=== Section Start ===

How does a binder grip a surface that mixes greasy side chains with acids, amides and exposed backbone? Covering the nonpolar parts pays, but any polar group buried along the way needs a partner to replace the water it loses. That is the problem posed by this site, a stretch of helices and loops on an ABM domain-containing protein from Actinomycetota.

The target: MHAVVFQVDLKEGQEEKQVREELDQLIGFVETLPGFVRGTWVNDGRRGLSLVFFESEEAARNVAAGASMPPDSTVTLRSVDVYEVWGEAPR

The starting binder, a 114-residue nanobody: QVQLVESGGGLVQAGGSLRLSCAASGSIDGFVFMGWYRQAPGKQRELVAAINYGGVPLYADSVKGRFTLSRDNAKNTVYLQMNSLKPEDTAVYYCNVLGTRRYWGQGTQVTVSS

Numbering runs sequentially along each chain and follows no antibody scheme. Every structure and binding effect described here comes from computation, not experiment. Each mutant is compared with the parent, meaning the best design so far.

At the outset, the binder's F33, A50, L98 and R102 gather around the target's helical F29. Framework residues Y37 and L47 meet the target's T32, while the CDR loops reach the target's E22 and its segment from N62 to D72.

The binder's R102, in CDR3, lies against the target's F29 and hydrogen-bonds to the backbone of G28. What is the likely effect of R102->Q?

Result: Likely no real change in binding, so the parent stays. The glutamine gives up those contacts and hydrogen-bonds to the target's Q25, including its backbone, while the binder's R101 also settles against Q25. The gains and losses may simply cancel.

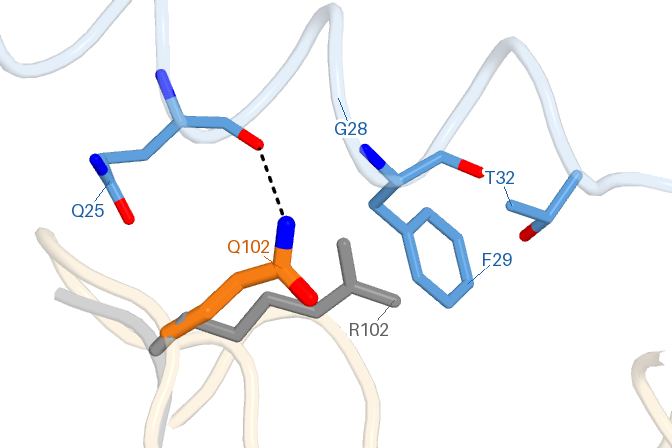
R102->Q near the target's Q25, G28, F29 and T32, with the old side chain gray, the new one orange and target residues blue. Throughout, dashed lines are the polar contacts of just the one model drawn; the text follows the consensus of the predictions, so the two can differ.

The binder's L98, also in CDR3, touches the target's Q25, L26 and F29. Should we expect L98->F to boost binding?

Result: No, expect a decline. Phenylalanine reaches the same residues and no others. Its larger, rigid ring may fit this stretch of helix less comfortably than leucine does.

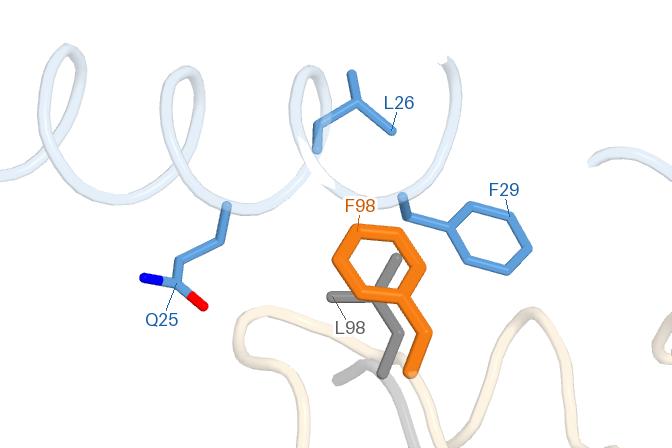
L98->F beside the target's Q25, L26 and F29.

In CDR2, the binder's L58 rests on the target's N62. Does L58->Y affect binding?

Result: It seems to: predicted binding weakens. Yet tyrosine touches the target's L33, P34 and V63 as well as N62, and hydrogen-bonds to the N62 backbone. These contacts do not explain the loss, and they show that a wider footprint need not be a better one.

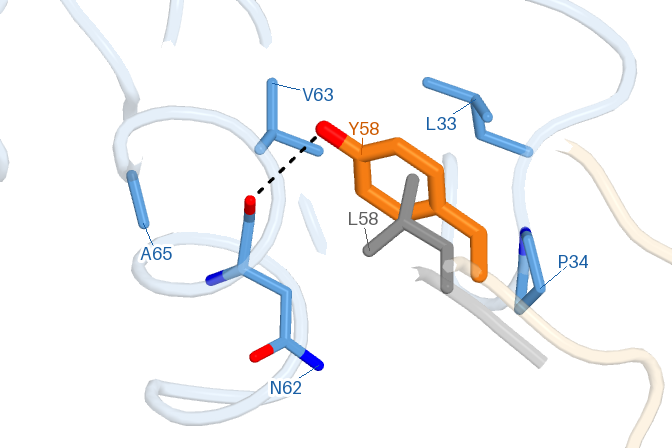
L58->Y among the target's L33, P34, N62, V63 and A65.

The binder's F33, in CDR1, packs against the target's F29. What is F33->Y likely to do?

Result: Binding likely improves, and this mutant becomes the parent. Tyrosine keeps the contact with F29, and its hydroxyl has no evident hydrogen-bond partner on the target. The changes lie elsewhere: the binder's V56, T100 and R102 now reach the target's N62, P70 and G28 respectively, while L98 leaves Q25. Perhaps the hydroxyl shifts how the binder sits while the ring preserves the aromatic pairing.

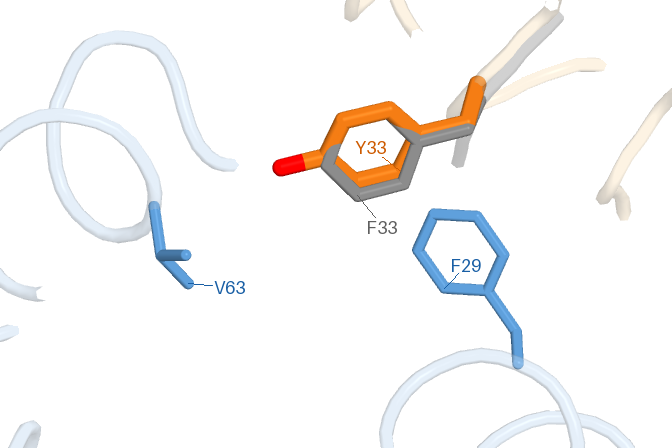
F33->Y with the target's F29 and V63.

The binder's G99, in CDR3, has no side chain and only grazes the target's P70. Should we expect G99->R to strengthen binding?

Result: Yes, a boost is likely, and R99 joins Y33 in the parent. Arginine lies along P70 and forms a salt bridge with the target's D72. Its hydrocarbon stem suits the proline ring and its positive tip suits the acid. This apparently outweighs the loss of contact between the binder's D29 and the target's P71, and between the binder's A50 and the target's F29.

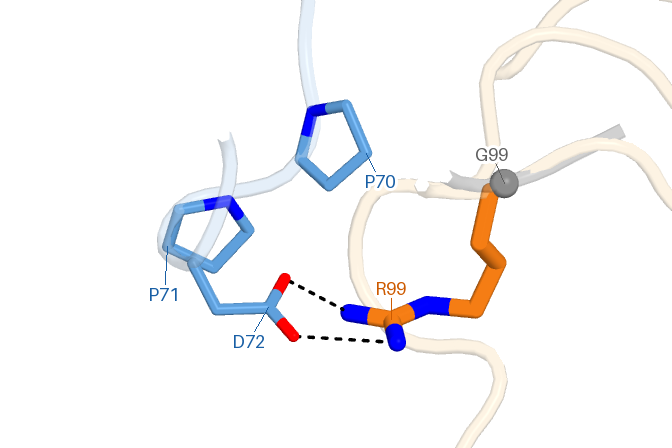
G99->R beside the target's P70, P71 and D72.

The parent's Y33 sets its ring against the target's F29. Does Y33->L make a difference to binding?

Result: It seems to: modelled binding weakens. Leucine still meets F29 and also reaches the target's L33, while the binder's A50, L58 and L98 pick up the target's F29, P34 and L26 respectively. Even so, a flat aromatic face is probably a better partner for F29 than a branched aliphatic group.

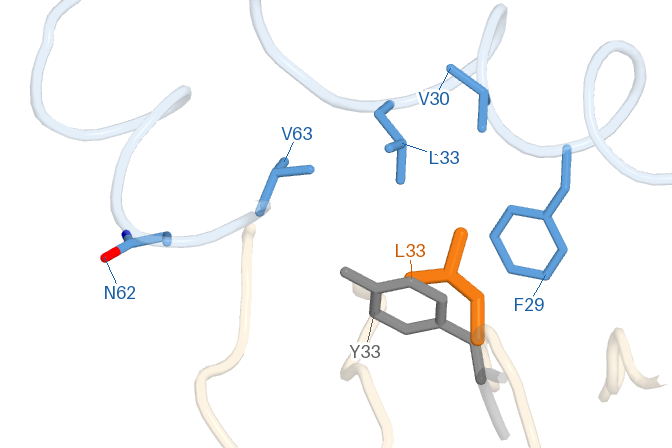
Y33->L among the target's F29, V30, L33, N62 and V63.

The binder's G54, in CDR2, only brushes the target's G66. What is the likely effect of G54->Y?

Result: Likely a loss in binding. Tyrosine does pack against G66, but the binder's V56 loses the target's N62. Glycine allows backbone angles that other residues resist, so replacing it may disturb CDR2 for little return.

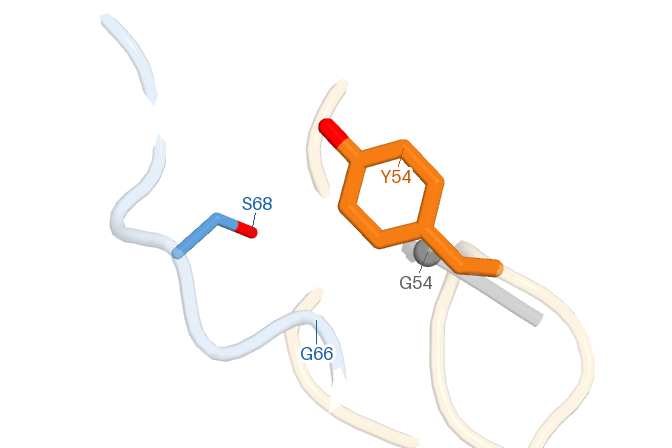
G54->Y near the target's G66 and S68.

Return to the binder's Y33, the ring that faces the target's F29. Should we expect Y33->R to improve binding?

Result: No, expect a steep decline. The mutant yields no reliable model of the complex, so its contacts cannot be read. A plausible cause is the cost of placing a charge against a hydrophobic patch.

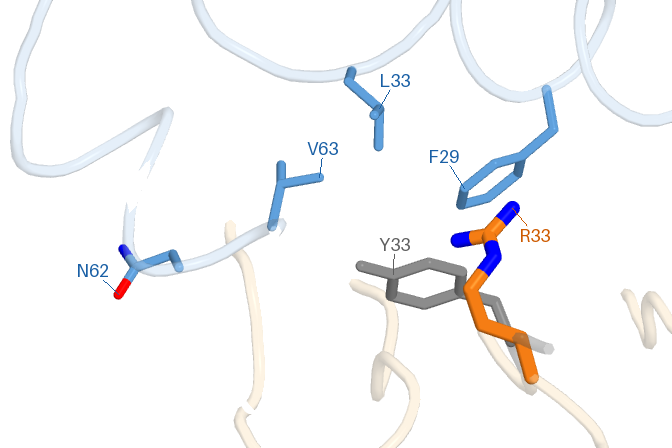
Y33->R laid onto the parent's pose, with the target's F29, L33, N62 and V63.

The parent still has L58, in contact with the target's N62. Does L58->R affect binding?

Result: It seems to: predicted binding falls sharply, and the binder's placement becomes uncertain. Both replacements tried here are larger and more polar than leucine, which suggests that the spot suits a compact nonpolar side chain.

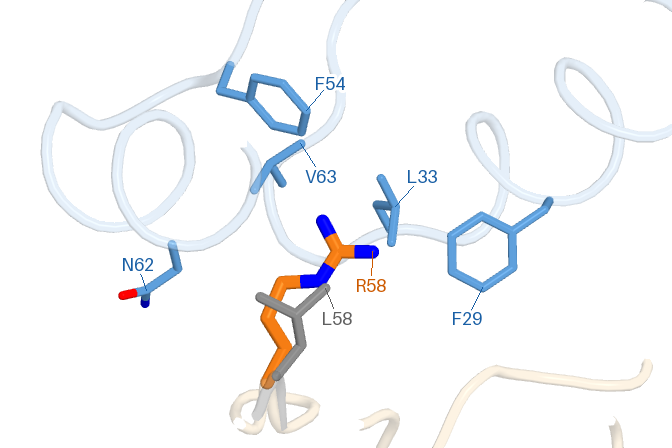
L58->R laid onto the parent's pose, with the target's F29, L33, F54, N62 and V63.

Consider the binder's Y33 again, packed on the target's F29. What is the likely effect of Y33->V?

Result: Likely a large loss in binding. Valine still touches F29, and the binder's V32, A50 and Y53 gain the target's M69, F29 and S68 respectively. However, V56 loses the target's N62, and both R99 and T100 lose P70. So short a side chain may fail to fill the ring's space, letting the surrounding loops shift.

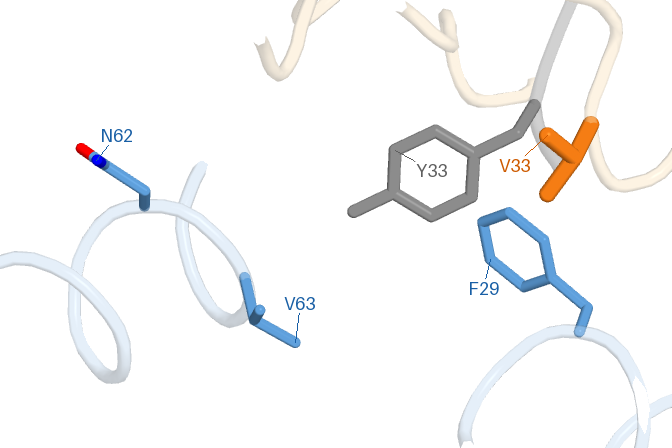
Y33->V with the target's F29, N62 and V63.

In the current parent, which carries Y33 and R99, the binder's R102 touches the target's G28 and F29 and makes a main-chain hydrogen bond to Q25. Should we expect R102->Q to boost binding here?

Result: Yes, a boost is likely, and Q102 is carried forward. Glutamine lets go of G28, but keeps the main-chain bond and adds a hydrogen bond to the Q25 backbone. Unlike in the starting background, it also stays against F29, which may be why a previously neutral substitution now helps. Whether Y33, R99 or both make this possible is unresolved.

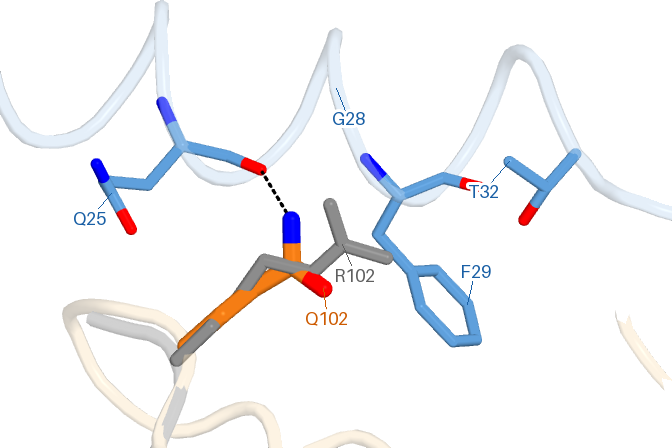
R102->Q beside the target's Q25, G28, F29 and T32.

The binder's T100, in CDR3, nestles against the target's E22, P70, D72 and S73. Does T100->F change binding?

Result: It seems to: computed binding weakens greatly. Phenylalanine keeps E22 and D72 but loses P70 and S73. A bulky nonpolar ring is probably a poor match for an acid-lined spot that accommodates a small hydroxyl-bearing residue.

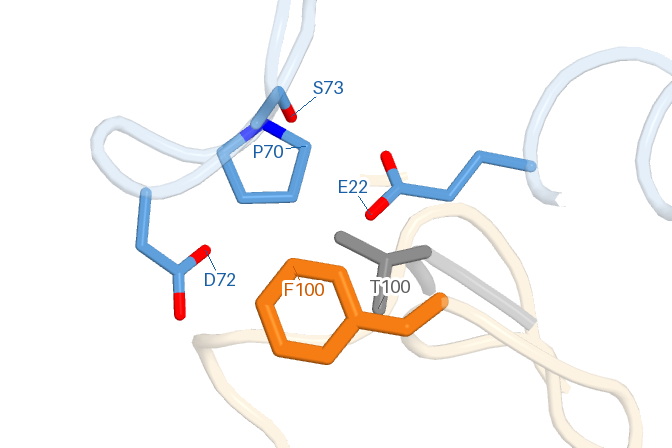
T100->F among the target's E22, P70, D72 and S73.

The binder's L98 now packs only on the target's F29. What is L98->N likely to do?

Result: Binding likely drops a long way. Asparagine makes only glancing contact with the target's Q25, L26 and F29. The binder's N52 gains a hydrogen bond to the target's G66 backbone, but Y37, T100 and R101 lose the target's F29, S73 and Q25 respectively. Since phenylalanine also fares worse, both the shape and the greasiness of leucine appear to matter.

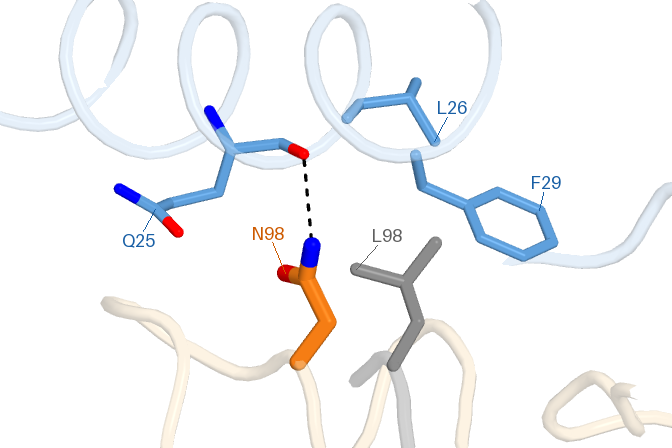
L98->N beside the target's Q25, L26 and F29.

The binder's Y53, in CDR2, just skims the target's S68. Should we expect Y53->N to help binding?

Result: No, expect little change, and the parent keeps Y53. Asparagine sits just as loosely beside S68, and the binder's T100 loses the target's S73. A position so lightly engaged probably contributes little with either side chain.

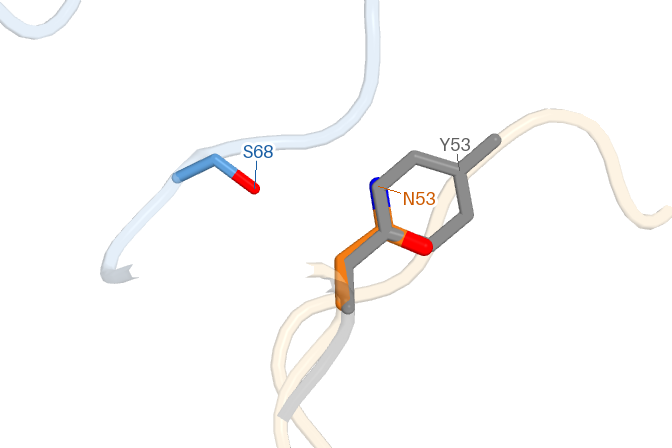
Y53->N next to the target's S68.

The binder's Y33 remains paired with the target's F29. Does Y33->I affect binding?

=== Section End ===

* REQUIRED WORK: Without the pictures, print the whole listing exactly as given.

* THE COMPLETED TASK:
How does a binder grip a surface that mixes greasy side chains with acids, amides and exposed backbone? Covering the nonpolar parts pays, but any polar group buried along the way needs a partner to replace the water it loses. That is the problem posed by this site, a stretch of helices and loops on an ABM domain-containing protein from Actinomycetota.

The target: MHAVVFQVDLKEGQEEKQVREELDQLIGFVETLPGFVRGTWVNDGRRGLSLVFFESEEAARNVAAGASMPPDSTVTLRSVDVYEVWGEAPR

The starting binder, a 114-residue nanobody: QVQLVESGGGLVQAGGSLRLSCAASGSIDGFVFMGWYRQAPGKQRELVAAINYGGVPLYADSVKGRFTLSRDNAKNTVYLQMNSLKPEDTAVYYCNVLGTRRYWGQGTQVTVSS

Numbering runs sequentially along each chain and follows no antibody scheme. Every structure and binding effect described here comes from computation, not experiment. Each mutant is compared with the parent, meaning the best design so far.

At the outset, the binder's F33, A50, L98 and R102 gather around the target's helical F29. Framework residues Y37 and L47 meet the target's T32, while the CDR loops reach the target's E22 and its segment from N62 to D72.

The binder's R102, in CDR3, lies against the target's F29 and hydrogen-bonds to the backbone of G28. What is the likely effect of R102->Q?

Result: Likely no real change in binding, so the parent stays. The glutamine gives up those contacts and hydrogen-bonds to the target's Q25, including its backbone, while the binder's R101 also settles against Q25. The gains and losses may simply cancel.

R102->Q near the target's Q25, G28, F29 and T32, with the old side chain gray, the new one orange and target residues blue. Throughout, dashed lines are the polar contacts of just the one model drawn; the text follows the consensus of the predictions, so the two can differ.

The binder's L98, also in CDR3, touches the target's Q25, L26 and F29. Should we expect L98->F to boost binding?

Result: No, expect a decline. Phenylalanine reaches the same residues and no others. Its larger, rigid ring may fit this stretch of helix less comfortably than leucine does.

L98->F beside the target's Q25, L26 and F29.

In CDR2, the binder's L58 rests on the target's N62. Does L58->Y affect binding?

Result: It seems to: predicted binding weakens. Yet tyrosine touches the target's L33, P34 and V63 as well as N62, and hydrogen-bonds to the N62 backbone. These contacts do not explain the loss, and they show that a wider footprint need not be a better one.

L58->Y among the target's L33, P34, N62, V63 and A65.

The binder's F33, in CDR1, packs against the target's F29. What is F33->Y likely to do?

Result: Binding likely improves, and this mutant becomes the parent. Tyrosine keeps the contact with F29, and its hydroxyl has no evident hydrogen-bond partner on the target. The changes lie elsewhere: the binder's V56, T100 and R102 now reach the target's N62, P70 and G28 respectively, while L98 leaves Q25. Perhaps the hydroxyl shifts how the binder sits while the ring preserves the aromatic pairing.

F33->Y with the target's F29 and V63.

The binder's G99, in CDR3, has no side chain and only grazes the target's P70. Should we expect G99->R to strengthen binding?

Result: Yes, a boost is likely, and R99 joins Y33 in the parent. Arginine lies along P70 and forms a salt bridge with the target's D72. Its hydrocarbon stem suits the proline ring and its positive tip suits the acid. This apparently outweighs the loss of contact between the binder's D29 and the target's P71, and between the binder's A50 and the target's F29.

G99->R beside the target's P70, P71 and D72.

The parent's Y33 sets its ring against the target's F29. Does Y33->L make a difference to binding?

Result: It seems to: modelled binding weakens. Leucine still meets F29 and also reaches the target's L33, while the binder's A50, L58 and L98 pick up the target's F29, P34 and L26 respectively. Even so, a flat aromatic face is probably a better partner for F29 than a branched aliphatic group.

Y33->L among the target's F29, V30, L33, N62 and V63.

The binder's G54, in CDR2, only brushes the target's G66. What is the likely effect of G54->Y?

Result: Likely a loss in binding. Tyrosine does pack against G66, but the binder's V56 loses the target's N62. Glycine allows backbone angles that other residues resist, so replacing it may disturb CDR2 for little return.

G54->Y near the target's G66 and S68.

Return to the binder's Y33, the ring that faces the target's F29. Should we expect Y33->R to improve binding?

Result: No, expect a steep decline. The mutant yields no reliable model of the complex, so its contacts cannot be read. A plausible cause is the cost of placing a charge against a hydrophobic patch.

Y33->R laid onto the parent's pose, with the target's F29, L33, N62 and V63.

The parent still has L58, in contact with the target's N62. Does L58->R affect binding?

Result: It seems to: predicted binding falls sharply, and the binder's placement becomes uncertain. Both replacements tried here are larger and more polar than leucine, which suggests that the spot suits a compact nonpolar side chain.

L58->R laid onto the parent's pose, with the target's F29, L33, F54, N62 and V63.

Consider the binder's Y33 again, packed on the target's F29. What is the likely effect of Y33->V?

Result: Likely a large loss in binding. Valine still touches F29, and the binder's V32, A50 and Y53 gain the target's M69, F29 and S68 respectively. However, V56 loses the target's N62, and both R99 and T100 lose P70. So short a side chain may fail to fill the ring's space, letting the surrounding loops shift.

Y33->V with the target's F29, N62 and V63.

In the current parent, which carries Y33 and R99, the binder's R102 touches the target's G28 and F29 and makes a main-chain hydrogen bond to Q25. Should we expect R102->Q to boost binding here?

Result: Yes, a boost is likely, and Q102 is carried forward. Glutamine lets go of G28, but keeps the main-chain bond and adds a hydrogen bond to the Q25 backbone. Unlike in the starting background, it also stays against F29, which may be why a previously neutral substitution now helps. Whether Y33, R99 or both make this possible is unresolved.

R102->Q beside the target's Q25, G28, F29 and T32.

The binder's T100, in CDR3, nestles against the target's E22, P70, D72 and S73. Does T100->F change binding?

Result: It seems to: computed binding weakens greatly. Phenylalanine keeps E22 and D72 but loses P70 and S73. A bulky nonpolar ring is probably a poor match for an acid-lined spot that accommodates a small hydroxyl-bearing residue.

T100->F among the target's E22, P70, D72 and S73.

The binder's L98 now packs only on the target's F29. What is L98->N likely to do?

Result: Binding likely drops a long way. Asparagine makes only glancing contact with the target's Q25, L26 and F29. The binder's N52 gains a hydrogen bond to the target's G66 backbone, but Y37, T100 and R101 lose the target's F29, S73 and Q25 respectively. Since phenylalanine also fares worse, both the shape and the greasiness of leucine appear to matter.

L98->N beside the target's Q25, L26 and F29.

The binder's Y53, in CDR2, just skims the target's S68. Should we expect Y53->N to help binding?

Result: No, expect little change, and the parent keeps Y53. Asparagine sits just as loosely beside S68, and the binder's T100 loses the target's S73. A position so lightly engaged probably contributes little with either side chain.

Y53->N next to the target's S68.

The binder's Y33 remains paired with the target's F29. Does Y33->I affect binding?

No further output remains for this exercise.